Now, even if it doesn't go to full nationalization, it's clear that they want to make an example of
Alibaba, which gets us back to Graham's point that the Chinese government also prizes these
leading companies as drivers of technological independence.
The party would have to perceive significant threats to tear them down.
Ali Pay and its growing influence reduce the raise on debt for a Chinese digital currency
and put major bank decisions in the hand of an independent non-bank non-state entity.
That has been allowed to operate so far, but it seems like that is no longer the case.
I guess to wrap up, the point that I want to make about this is that when we're discussing
CBDCs in China, we're talking about geopolitical and geostrategic questions.

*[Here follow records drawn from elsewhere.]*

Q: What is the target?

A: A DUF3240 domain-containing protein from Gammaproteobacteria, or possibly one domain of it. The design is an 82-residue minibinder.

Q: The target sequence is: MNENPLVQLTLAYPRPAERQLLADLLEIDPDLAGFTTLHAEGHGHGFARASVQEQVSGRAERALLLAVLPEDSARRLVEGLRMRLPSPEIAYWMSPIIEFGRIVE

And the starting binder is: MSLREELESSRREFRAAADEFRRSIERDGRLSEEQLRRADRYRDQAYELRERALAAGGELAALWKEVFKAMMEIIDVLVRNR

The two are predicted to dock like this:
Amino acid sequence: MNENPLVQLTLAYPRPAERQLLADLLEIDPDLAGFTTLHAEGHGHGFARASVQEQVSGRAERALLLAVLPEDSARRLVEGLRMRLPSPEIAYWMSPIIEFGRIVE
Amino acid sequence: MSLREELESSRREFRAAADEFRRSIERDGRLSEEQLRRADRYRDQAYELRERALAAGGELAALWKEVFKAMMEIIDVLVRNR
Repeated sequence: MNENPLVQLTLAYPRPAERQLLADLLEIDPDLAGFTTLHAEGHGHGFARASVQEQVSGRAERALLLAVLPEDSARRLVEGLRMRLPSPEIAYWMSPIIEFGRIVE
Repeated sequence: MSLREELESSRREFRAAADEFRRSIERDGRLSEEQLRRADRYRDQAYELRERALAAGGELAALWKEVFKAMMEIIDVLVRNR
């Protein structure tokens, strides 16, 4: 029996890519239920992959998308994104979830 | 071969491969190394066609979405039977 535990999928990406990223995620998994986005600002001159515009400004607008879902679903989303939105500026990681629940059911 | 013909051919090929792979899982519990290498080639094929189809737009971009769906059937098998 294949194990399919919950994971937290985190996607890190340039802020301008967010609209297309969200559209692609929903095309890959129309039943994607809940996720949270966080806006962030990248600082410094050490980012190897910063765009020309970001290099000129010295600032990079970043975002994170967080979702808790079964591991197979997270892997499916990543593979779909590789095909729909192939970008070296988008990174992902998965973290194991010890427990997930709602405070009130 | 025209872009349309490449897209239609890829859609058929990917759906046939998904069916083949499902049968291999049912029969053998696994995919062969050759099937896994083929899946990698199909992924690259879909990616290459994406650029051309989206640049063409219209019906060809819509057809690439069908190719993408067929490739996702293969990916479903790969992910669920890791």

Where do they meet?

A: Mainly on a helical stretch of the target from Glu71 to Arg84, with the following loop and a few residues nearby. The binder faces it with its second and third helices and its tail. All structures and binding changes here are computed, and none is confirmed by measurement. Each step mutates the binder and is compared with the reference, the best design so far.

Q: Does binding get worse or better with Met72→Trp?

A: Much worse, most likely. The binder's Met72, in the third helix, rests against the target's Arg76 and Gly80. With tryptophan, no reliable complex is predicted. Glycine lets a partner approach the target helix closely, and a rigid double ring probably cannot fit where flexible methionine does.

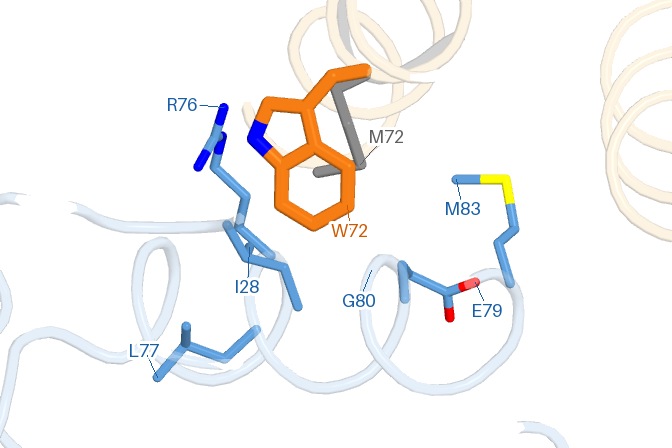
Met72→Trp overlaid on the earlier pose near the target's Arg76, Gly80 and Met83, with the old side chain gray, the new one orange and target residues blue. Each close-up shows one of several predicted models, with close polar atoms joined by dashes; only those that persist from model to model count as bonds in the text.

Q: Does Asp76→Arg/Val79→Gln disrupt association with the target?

I don't tackle this topic because CBDCs are one of the things that crypto people talk about.
I'm interested in big picture power shifts, and I believe
that there is going to be massive battles around the balance of payments, the balance of trade,
around the very nature of the global payment system. And this is a front that's being fought
right before our eyes, as I said, both between China and other players, but also within China.
I hope this was a useful little background on that. I have a great guest coming on later in the
week, who's an investor who thinks a lot about China, so I hope you'll enjoy that show.
For now, guys, I appreciate you listening. I appreciate you allowing me some diversity in the
topics I cover, and until tomorrow, be safe and take care of each other. Peace.